[[ RECORDS TO PROCESS open ]]

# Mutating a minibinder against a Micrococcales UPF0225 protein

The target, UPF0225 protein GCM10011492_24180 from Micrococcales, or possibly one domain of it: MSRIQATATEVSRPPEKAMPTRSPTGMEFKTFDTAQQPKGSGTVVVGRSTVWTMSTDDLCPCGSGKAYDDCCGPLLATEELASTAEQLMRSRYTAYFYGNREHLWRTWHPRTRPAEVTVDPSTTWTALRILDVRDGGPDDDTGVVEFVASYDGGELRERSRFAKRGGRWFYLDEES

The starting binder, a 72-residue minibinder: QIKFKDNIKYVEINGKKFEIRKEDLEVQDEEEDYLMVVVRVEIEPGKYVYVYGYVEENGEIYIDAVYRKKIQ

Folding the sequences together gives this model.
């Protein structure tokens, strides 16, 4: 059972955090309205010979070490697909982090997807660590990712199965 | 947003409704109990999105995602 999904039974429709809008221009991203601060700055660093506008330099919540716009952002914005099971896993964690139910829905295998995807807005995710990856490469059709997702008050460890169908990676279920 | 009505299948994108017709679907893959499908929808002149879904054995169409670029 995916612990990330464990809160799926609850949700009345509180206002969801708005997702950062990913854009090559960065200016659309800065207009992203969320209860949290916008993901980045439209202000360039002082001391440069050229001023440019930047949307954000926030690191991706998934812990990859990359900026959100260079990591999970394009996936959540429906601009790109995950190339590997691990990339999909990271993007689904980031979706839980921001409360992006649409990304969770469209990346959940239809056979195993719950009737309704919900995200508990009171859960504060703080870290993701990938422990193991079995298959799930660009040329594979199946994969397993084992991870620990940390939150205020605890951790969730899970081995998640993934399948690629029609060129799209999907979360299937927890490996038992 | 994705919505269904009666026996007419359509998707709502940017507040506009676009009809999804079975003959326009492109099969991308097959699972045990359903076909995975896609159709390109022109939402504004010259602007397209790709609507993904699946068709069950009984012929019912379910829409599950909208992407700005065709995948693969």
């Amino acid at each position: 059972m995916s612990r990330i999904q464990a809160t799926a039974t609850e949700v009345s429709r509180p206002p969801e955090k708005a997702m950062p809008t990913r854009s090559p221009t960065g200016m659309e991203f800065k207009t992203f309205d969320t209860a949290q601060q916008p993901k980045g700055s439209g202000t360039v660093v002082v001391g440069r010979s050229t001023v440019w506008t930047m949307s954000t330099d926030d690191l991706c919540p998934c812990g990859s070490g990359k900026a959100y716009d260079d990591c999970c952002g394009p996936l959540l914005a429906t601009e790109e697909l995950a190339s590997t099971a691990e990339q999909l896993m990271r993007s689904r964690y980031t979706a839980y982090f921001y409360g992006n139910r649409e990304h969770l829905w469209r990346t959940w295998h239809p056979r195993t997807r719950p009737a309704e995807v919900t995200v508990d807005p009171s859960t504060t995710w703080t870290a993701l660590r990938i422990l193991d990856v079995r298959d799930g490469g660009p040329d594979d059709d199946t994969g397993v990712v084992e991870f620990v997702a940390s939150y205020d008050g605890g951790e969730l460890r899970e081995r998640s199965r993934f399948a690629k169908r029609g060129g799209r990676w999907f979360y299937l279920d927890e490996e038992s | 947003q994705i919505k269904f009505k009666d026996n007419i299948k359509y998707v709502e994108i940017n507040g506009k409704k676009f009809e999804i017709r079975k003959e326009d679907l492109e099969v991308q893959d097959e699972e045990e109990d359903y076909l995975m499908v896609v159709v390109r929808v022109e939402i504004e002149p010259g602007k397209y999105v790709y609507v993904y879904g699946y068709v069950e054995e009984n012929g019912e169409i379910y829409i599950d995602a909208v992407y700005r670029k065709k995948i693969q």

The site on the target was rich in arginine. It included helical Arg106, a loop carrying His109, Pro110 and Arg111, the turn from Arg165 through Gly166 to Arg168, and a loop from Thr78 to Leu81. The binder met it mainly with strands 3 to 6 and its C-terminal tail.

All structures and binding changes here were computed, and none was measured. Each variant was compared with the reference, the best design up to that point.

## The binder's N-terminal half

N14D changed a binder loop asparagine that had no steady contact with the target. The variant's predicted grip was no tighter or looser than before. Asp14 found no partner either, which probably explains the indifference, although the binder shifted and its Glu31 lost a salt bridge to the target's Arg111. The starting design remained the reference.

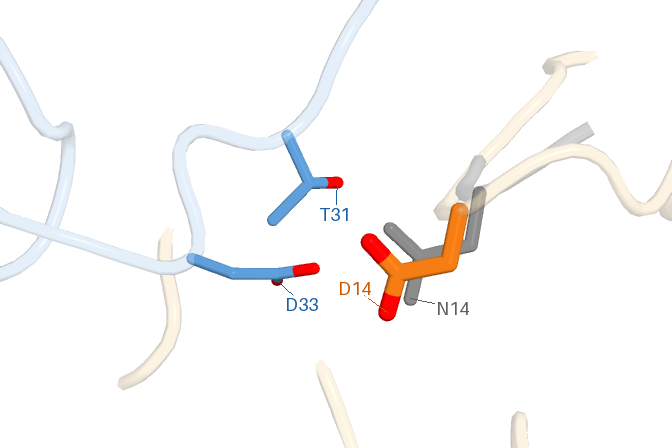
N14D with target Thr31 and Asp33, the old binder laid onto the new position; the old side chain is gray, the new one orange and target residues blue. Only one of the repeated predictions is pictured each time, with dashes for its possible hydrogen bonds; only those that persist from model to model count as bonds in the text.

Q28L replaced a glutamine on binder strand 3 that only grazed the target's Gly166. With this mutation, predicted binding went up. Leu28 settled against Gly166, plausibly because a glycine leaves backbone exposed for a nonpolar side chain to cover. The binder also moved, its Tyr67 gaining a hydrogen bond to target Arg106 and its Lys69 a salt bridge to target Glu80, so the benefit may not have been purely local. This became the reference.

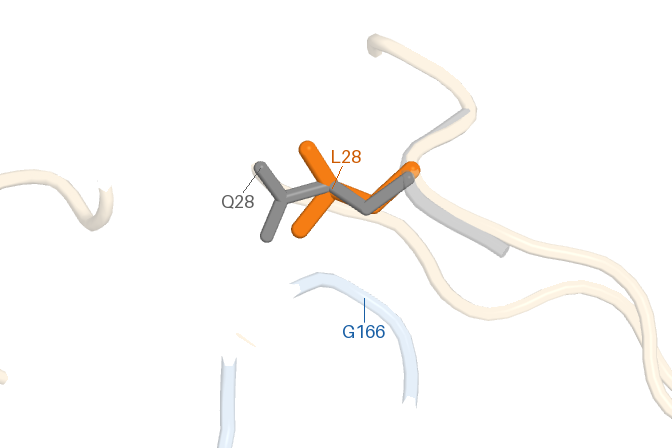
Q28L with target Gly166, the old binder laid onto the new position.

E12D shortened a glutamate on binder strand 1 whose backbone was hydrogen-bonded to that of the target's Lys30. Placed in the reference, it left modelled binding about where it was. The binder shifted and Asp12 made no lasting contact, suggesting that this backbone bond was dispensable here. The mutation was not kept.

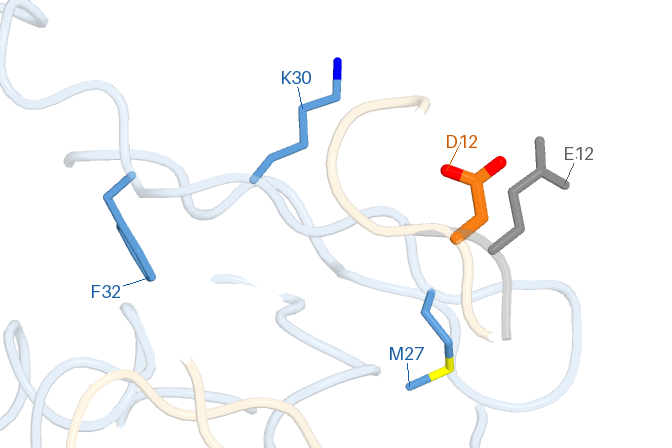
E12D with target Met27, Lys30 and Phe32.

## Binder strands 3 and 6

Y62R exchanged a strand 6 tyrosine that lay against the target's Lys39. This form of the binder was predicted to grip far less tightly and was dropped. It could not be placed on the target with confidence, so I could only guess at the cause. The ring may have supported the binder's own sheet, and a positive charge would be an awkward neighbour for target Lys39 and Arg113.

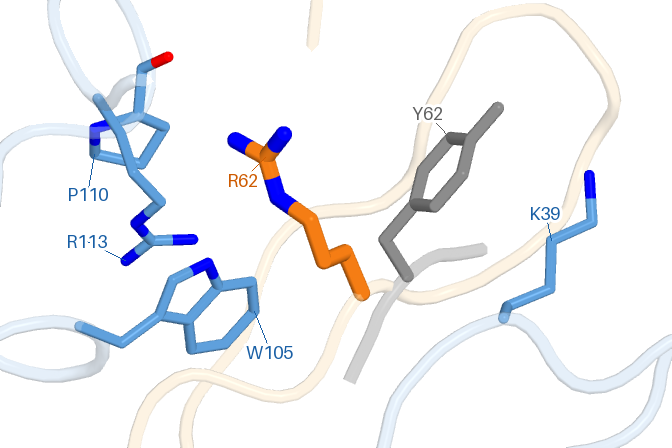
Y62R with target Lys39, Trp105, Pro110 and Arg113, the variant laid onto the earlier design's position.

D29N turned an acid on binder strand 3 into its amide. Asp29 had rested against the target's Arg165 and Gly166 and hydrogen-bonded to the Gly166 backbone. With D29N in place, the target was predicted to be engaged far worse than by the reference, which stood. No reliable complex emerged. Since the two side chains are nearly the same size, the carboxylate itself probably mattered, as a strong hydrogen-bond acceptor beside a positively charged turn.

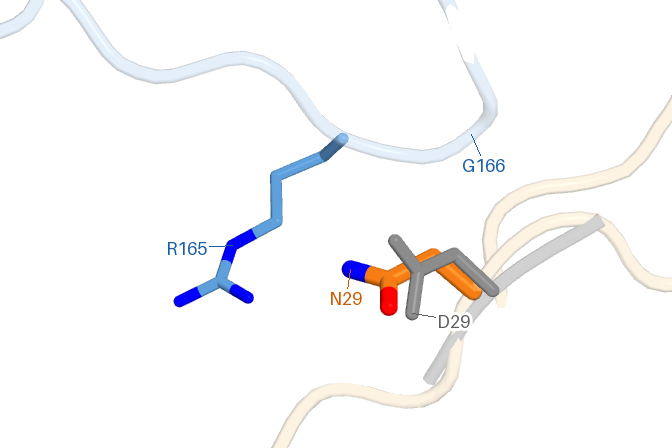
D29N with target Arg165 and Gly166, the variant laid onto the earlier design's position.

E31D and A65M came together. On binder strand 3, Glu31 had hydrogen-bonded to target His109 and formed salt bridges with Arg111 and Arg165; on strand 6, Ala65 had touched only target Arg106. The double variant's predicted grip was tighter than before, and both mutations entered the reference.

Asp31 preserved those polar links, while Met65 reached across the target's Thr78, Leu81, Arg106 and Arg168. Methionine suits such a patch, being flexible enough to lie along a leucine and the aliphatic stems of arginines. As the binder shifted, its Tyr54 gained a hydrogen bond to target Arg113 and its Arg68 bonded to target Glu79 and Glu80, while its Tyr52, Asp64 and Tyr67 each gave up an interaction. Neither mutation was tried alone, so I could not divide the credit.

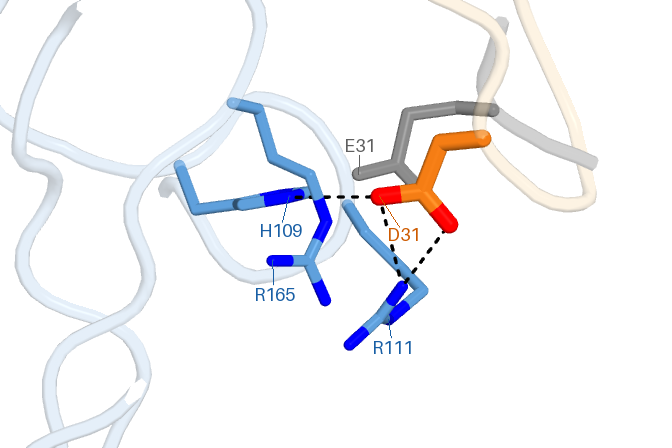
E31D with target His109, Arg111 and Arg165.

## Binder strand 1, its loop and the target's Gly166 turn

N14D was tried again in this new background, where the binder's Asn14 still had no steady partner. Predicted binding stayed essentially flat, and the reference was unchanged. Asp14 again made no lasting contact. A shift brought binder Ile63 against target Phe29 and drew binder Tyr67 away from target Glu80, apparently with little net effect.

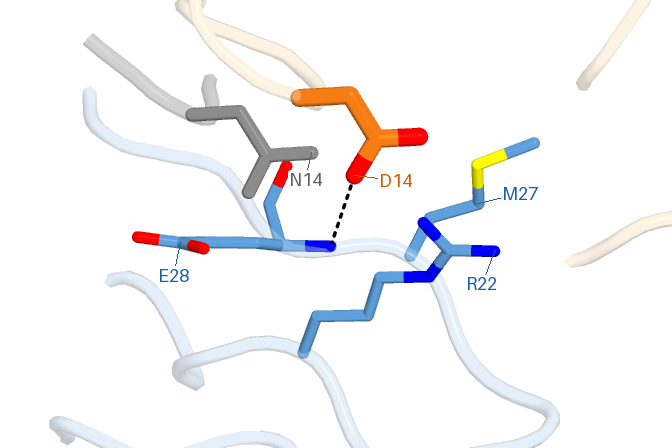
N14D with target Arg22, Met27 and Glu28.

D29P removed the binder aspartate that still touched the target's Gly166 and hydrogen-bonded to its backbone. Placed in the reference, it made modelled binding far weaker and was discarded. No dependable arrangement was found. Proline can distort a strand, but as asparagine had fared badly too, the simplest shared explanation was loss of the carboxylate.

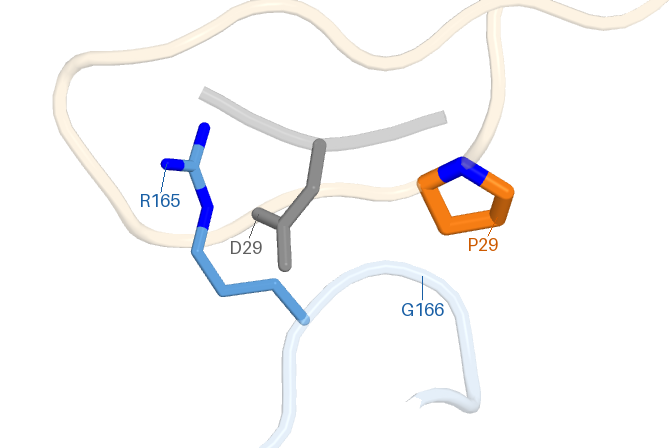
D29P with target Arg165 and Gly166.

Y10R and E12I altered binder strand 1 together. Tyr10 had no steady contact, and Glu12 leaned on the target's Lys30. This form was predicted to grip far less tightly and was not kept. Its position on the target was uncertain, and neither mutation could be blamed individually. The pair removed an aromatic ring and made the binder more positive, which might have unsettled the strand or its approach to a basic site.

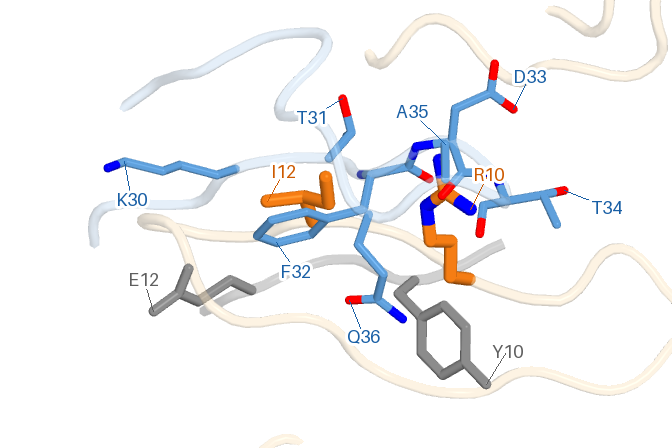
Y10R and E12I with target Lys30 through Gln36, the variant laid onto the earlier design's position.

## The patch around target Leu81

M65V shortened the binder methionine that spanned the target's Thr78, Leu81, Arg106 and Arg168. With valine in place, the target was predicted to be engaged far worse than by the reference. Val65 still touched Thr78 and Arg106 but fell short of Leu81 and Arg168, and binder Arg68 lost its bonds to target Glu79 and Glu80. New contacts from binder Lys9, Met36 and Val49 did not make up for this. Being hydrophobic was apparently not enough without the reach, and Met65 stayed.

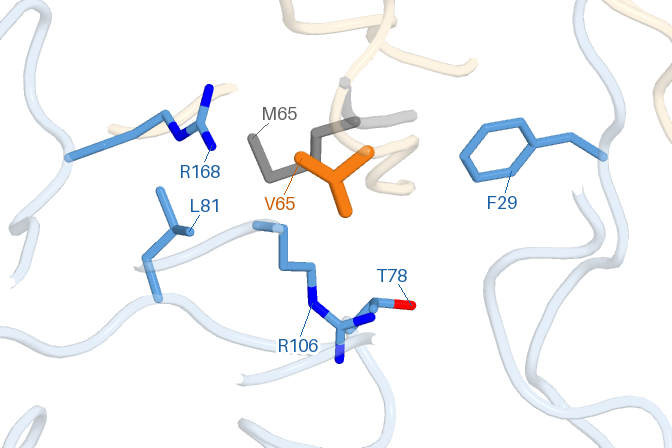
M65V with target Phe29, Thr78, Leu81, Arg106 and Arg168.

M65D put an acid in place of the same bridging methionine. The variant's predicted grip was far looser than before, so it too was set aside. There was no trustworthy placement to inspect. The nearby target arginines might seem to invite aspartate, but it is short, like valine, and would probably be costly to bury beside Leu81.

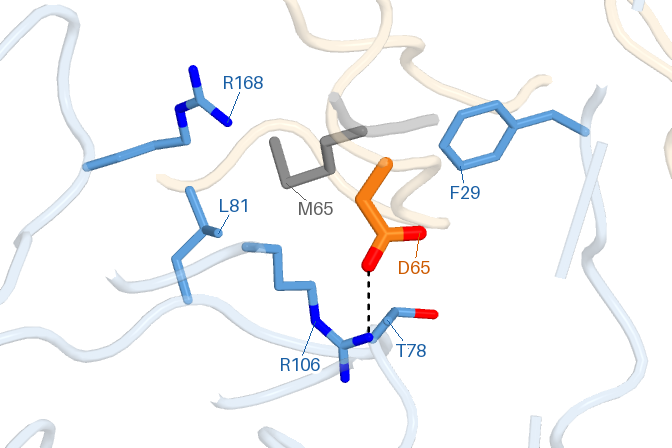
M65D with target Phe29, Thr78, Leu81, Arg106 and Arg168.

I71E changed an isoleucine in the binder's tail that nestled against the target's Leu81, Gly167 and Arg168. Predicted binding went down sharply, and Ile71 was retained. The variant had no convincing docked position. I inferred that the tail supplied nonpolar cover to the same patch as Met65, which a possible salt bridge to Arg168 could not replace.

[[ RECORDS TO PROCESS closed ]]

Skip every picture, and restate word for word only the lines above from the line containing "Y10R and E12I with" to the line containing "M65V with target", both of them included.

Y10R and E12I with target Lys30 through Gln36, the variant laid onto the earlier design's position.

## The patch around target Leu81

M65V shortened the binder methionine that spanned the target's Thr78, Leu81, Arg106 and Arg168. With valine in place, the target was predicted to be engaged far worse than by the reference. Val65 still touched Thr78 and Arg106 but fell short of Leu81 and Arg168, and binder Arg68 lost its bonds to target Glu79 and Glu80. New contacts from binder Lys9, Met36 and Val49 did not make up for this. Being hydrophobic was apparently not enough without the reach, and Met65 stayed.

M65V with target Phe29, Thr78, Leu81, Arg106 and Arg168.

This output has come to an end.